Segundo o comunicado divulgado nas redes sociais do comando, os militares interceptaram as embarcações dentro e fora do Oriente Médio como parte da campanha que busca cortar receitas do regime iraniano obtidas com exportações de petróleo e outros produtos estratégicos.

Centcom nega violação do bloqueio

O órgão contestou reportagens publicadas nas últimas 24 horas que sugeriam que algumas embarcações teriam furado a barreira naval. Entre os navios citados estavam os petroleiros Hero II e Hedy, ambos de bandeira iraniana, e o cargueiro Dorena, sem registro visível.

De acordo com o Centcom, os petroleiros foram abordados no início da semana e permanecem ancorados em Chabahar, no sudeste iraniano. Já o Dorena está sob escolta de um destróier da Marinha dos EUA no Oceano Índico após tentar atravessar a área de exclusão.
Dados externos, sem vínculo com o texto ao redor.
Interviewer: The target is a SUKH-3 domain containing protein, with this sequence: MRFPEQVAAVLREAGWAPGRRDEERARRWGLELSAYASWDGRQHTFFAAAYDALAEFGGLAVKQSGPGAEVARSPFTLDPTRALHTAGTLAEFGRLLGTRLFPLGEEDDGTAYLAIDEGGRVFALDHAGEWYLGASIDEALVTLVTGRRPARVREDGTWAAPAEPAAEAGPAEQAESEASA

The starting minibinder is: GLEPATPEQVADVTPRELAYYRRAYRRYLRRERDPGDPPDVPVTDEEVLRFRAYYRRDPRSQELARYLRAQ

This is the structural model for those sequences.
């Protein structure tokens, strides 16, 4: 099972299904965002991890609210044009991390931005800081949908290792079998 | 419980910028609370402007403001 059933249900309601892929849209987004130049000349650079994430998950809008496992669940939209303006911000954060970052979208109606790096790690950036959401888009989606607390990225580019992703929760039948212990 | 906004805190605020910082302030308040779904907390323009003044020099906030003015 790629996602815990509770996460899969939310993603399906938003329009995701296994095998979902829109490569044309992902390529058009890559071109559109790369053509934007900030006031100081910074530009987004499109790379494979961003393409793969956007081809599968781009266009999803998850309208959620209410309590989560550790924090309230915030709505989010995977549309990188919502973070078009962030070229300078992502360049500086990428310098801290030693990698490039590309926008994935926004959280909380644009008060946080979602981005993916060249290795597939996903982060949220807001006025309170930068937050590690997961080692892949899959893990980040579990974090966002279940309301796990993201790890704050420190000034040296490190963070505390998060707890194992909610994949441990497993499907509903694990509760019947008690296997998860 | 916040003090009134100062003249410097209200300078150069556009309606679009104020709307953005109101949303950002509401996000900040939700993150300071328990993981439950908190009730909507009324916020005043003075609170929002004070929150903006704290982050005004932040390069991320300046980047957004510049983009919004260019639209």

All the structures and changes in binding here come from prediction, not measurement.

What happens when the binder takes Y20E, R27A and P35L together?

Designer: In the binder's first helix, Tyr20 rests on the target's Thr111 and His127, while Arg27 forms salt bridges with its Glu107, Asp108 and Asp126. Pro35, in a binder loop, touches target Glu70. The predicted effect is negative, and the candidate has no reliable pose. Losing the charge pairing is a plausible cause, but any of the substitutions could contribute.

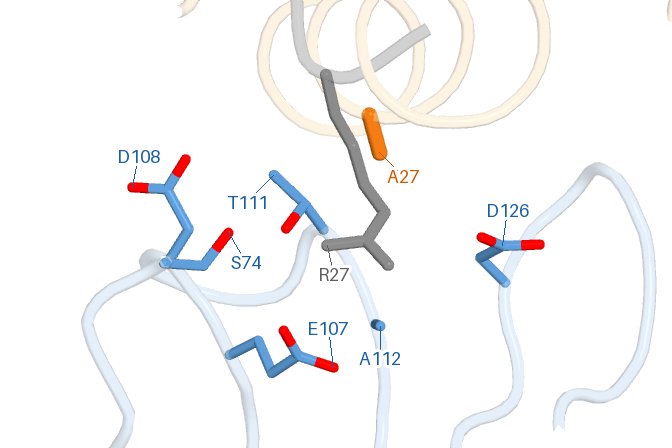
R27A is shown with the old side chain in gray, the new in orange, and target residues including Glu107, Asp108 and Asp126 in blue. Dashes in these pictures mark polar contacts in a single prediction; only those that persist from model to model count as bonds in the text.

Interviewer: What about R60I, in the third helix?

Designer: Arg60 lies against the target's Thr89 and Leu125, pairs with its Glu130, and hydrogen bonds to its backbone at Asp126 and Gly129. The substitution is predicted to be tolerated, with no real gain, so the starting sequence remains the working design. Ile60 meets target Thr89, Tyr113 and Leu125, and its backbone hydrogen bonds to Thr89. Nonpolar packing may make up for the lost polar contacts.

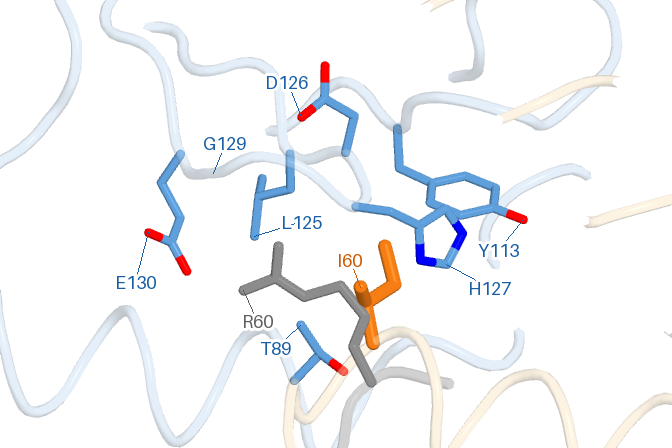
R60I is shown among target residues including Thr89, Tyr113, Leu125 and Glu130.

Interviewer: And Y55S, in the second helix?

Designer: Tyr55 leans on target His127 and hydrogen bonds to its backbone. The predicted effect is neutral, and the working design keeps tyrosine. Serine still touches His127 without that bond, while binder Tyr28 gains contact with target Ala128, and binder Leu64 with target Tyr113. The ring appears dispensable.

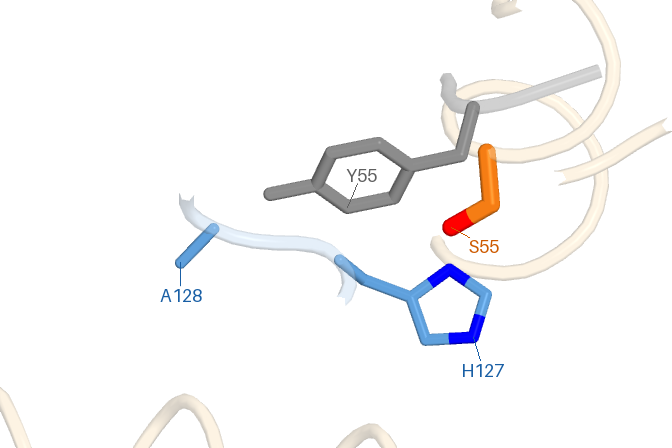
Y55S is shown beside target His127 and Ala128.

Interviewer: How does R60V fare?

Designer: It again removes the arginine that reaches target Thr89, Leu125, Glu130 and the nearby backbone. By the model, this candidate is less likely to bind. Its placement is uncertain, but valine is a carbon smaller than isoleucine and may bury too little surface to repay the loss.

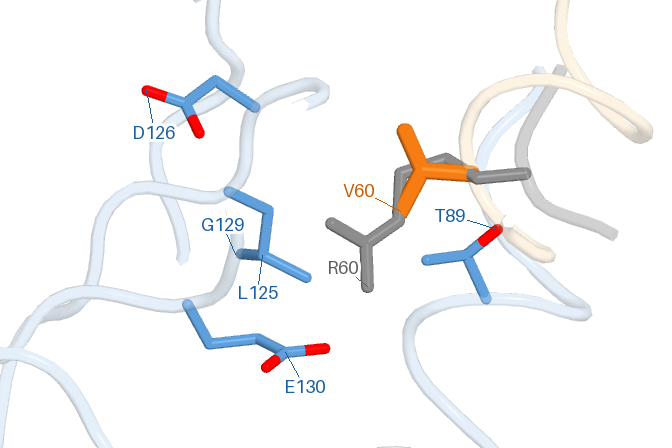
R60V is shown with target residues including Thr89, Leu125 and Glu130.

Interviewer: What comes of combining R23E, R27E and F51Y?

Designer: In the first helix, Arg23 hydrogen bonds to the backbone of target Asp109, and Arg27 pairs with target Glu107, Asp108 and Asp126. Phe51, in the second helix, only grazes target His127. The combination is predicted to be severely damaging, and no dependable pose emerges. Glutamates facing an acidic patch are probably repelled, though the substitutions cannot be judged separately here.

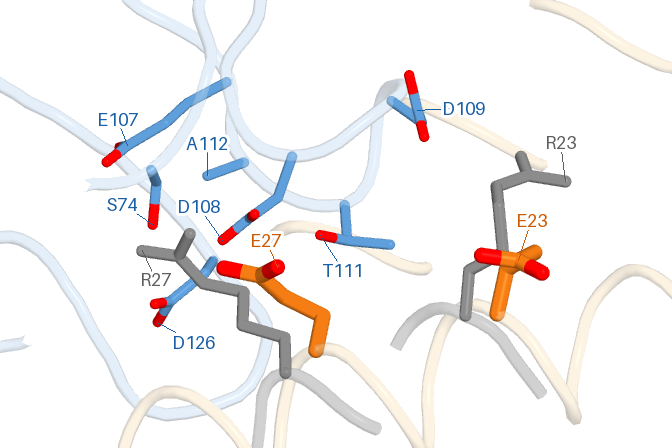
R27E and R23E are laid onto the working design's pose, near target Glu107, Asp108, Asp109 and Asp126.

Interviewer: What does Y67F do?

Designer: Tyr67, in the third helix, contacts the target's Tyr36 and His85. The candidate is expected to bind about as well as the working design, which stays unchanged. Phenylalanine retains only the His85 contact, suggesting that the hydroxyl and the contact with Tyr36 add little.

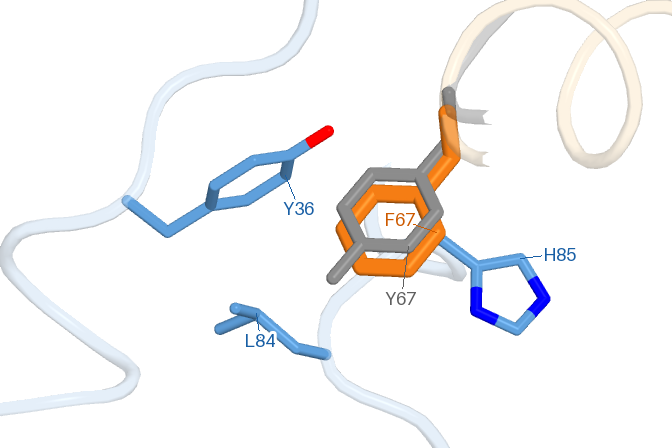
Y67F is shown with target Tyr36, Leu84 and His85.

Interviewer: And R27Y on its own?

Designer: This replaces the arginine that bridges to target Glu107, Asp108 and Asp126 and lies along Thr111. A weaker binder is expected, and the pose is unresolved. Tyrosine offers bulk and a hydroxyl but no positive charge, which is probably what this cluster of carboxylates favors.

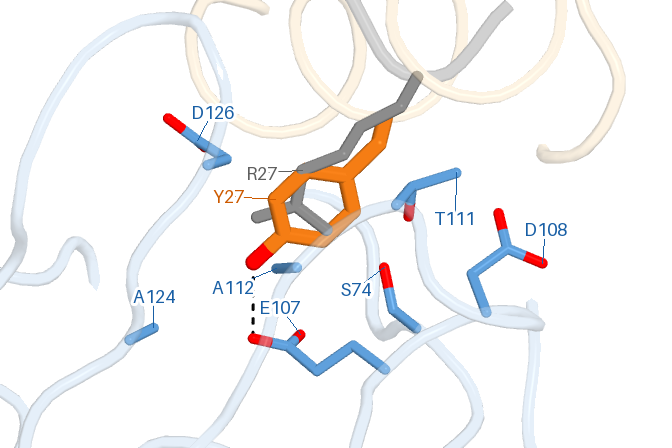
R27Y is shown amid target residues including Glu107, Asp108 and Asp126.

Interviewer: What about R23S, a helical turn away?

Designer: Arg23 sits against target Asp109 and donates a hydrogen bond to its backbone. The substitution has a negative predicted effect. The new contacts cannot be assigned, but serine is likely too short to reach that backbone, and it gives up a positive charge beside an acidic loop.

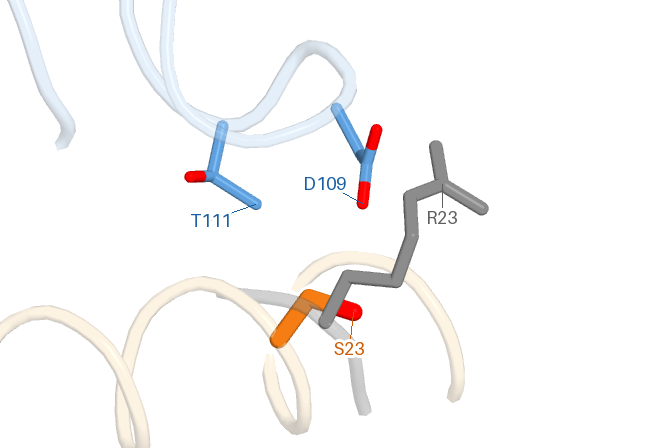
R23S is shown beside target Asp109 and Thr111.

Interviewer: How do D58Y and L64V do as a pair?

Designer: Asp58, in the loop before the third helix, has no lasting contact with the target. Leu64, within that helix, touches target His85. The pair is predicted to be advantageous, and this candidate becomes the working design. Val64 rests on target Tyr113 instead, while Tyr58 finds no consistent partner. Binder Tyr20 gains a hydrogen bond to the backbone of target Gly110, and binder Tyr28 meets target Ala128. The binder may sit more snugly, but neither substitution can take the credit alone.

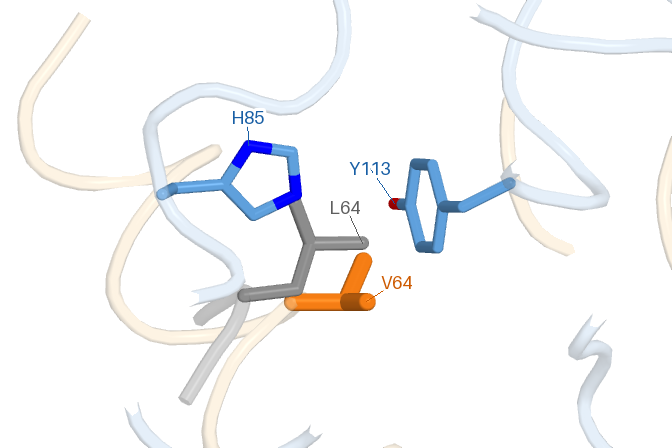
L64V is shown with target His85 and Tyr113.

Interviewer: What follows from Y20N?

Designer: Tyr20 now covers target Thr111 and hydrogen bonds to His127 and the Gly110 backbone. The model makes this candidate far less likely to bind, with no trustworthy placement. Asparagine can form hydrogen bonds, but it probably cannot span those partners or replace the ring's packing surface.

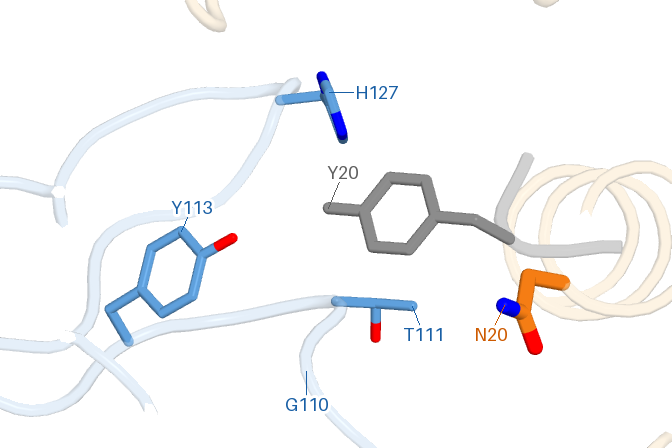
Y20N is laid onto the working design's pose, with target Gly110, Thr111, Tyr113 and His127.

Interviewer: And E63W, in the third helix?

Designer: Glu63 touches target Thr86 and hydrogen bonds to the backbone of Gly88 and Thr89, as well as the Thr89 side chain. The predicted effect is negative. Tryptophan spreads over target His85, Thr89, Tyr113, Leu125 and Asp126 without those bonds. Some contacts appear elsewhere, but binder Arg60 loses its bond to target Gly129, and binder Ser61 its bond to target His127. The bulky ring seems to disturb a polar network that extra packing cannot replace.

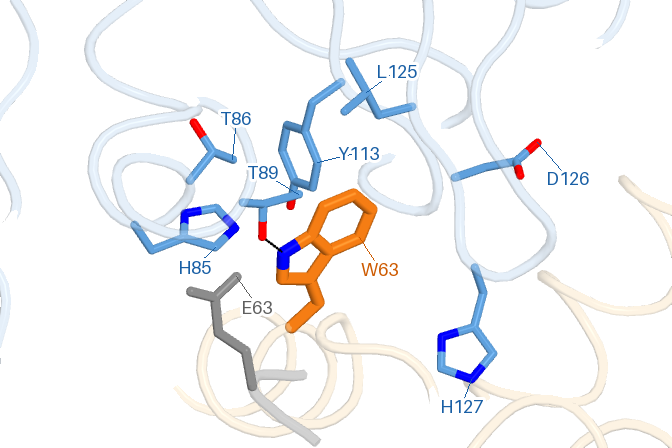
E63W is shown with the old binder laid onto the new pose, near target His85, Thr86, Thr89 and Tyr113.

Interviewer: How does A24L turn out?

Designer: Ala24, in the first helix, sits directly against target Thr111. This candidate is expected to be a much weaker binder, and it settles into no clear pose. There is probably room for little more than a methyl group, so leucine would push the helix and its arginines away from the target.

Alcance global e possível ampliação

“As forças norte-americanas estão operando e fazendo cumprir o bloqueio em todo o Oriente Médio e além”, afirmou a nota. A restrição atinge navios de qualquer bandeira que se dirijam ao Irã ou deixem o país, bem como embarcações suspeitas de transportar petróleo, armas ou materiais ligados ao governo de Teerã.

Em Washington, o senador republicano Lindsey Graham, aliado do presidente Donald Trump, declarou que a operação pode ser estendida a países que ajudem o Irã a exportar petróleo. Em postagem na rede X, o parlamentar alertou que quem colaborar com Teerã “o faz por sua conta e risco” e disse esperar que o bloqueio ganhe escala global em breve.

A Casa Branca classifica a medida como instrumento de pressão econômica contra o governo iraniano após o fracasso das negociações entre os dois países no Paquistão, no início de abril.